The $300,000 system will track more than 2,000 pieces of equipment at the 350-bed, acute-care hospital in Newark, N.J., including heart monitors, infusion pumps, and ventilators. It will also track patients from room to room. The system uses ultrasound receivers and tagging technology that communicates with the Saint Michael's wireless infrastructure. The hospital will attach tags to equipment that broadcast a unique identification signal to receivers without the risk of electromagnetic interference with other electronic medical equipment.

The new systems helps St. Michael's find equipment that needs maintenance. In the past, nurses have had to spend time away from patients searching for lost equipment, hospital executives said. The hospital's biomedical engineering team, who are charged with servicing and maintaining the equipment, are also challenged when they can't find the equipment they're assigned to manage and maintain.

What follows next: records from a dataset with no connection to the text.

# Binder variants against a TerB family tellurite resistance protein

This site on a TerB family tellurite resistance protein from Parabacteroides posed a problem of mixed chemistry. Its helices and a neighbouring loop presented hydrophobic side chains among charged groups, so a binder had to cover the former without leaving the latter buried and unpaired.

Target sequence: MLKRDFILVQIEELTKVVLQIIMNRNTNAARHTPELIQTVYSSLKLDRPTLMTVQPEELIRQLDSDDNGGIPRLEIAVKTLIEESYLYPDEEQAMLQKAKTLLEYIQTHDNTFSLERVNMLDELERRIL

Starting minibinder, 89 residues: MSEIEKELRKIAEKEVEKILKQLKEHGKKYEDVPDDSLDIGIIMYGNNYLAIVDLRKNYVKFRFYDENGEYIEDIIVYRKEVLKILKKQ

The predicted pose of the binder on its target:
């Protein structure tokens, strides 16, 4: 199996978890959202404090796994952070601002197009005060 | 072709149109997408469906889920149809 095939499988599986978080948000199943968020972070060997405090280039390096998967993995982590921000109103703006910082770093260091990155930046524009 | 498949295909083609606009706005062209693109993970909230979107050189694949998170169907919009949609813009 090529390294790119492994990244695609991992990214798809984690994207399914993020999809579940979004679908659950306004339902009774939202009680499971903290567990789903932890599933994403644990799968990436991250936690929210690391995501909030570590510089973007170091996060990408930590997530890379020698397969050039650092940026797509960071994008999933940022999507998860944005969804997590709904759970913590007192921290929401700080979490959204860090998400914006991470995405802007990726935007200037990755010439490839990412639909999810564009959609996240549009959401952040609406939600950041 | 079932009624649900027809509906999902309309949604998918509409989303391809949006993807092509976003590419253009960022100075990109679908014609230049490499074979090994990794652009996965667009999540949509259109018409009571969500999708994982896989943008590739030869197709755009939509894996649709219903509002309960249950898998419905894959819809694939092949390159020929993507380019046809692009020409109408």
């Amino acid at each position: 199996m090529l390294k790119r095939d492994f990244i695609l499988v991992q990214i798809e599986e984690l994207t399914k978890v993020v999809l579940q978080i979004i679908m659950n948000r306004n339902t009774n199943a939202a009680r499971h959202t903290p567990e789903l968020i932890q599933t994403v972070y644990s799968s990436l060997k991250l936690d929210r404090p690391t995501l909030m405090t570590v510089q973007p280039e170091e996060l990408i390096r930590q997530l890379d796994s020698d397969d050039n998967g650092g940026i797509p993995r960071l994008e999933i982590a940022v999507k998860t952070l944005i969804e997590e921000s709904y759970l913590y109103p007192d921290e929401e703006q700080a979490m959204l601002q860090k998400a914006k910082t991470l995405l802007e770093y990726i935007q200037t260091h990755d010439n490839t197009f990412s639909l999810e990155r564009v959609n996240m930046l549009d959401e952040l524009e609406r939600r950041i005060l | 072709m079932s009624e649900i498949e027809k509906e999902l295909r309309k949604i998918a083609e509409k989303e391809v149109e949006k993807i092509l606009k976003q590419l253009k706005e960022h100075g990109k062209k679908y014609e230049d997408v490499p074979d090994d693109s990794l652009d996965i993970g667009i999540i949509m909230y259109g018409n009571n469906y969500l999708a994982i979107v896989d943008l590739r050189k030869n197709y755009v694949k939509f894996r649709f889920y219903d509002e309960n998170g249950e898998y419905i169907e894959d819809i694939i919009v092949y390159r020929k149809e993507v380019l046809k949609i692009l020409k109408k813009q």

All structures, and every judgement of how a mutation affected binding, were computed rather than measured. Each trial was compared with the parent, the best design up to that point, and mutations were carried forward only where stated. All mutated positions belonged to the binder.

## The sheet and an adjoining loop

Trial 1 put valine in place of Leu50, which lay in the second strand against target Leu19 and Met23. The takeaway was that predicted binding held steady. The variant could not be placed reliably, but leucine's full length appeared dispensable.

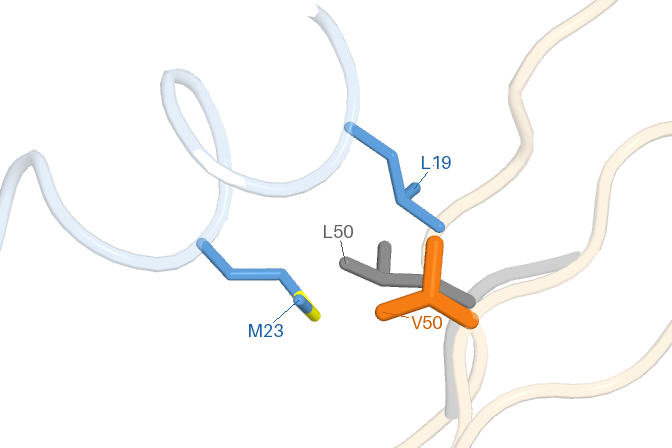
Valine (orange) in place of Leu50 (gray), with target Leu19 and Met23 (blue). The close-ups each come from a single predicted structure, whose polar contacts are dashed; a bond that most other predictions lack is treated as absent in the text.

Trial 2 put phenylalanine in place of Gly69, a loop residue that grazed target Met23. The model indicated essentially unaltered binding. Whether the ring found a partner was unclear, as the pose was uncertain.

"We do have a lot of equipment that disappears such as wheel chairs, IV pumps and heart monitors, and nurses spend a lot of time looking for equipment," said Angelo Schittone, VP and CIO at Saint Michael's.

The tracking technology will provide cost savings in other ways. The cost benefit is twofold, Schittone said: "One is we're able to track equipment so that our technicians can service them more efficiently, which saves in a technician's time. The other benefit is the equipment is actually maintained on a regular basis so that the equipment should last longer because it's maintained better," he said.

The tracking system can help nurses schedule patient care with greater efficiency as they move among departments for testing, Schittone said.

Real-time location tags on patients let nurses know, for example, if a patient is out of his or her room taking a radiology exam when a tray of food has to be delivered, Schittone said, so they take the food up when the patient returns.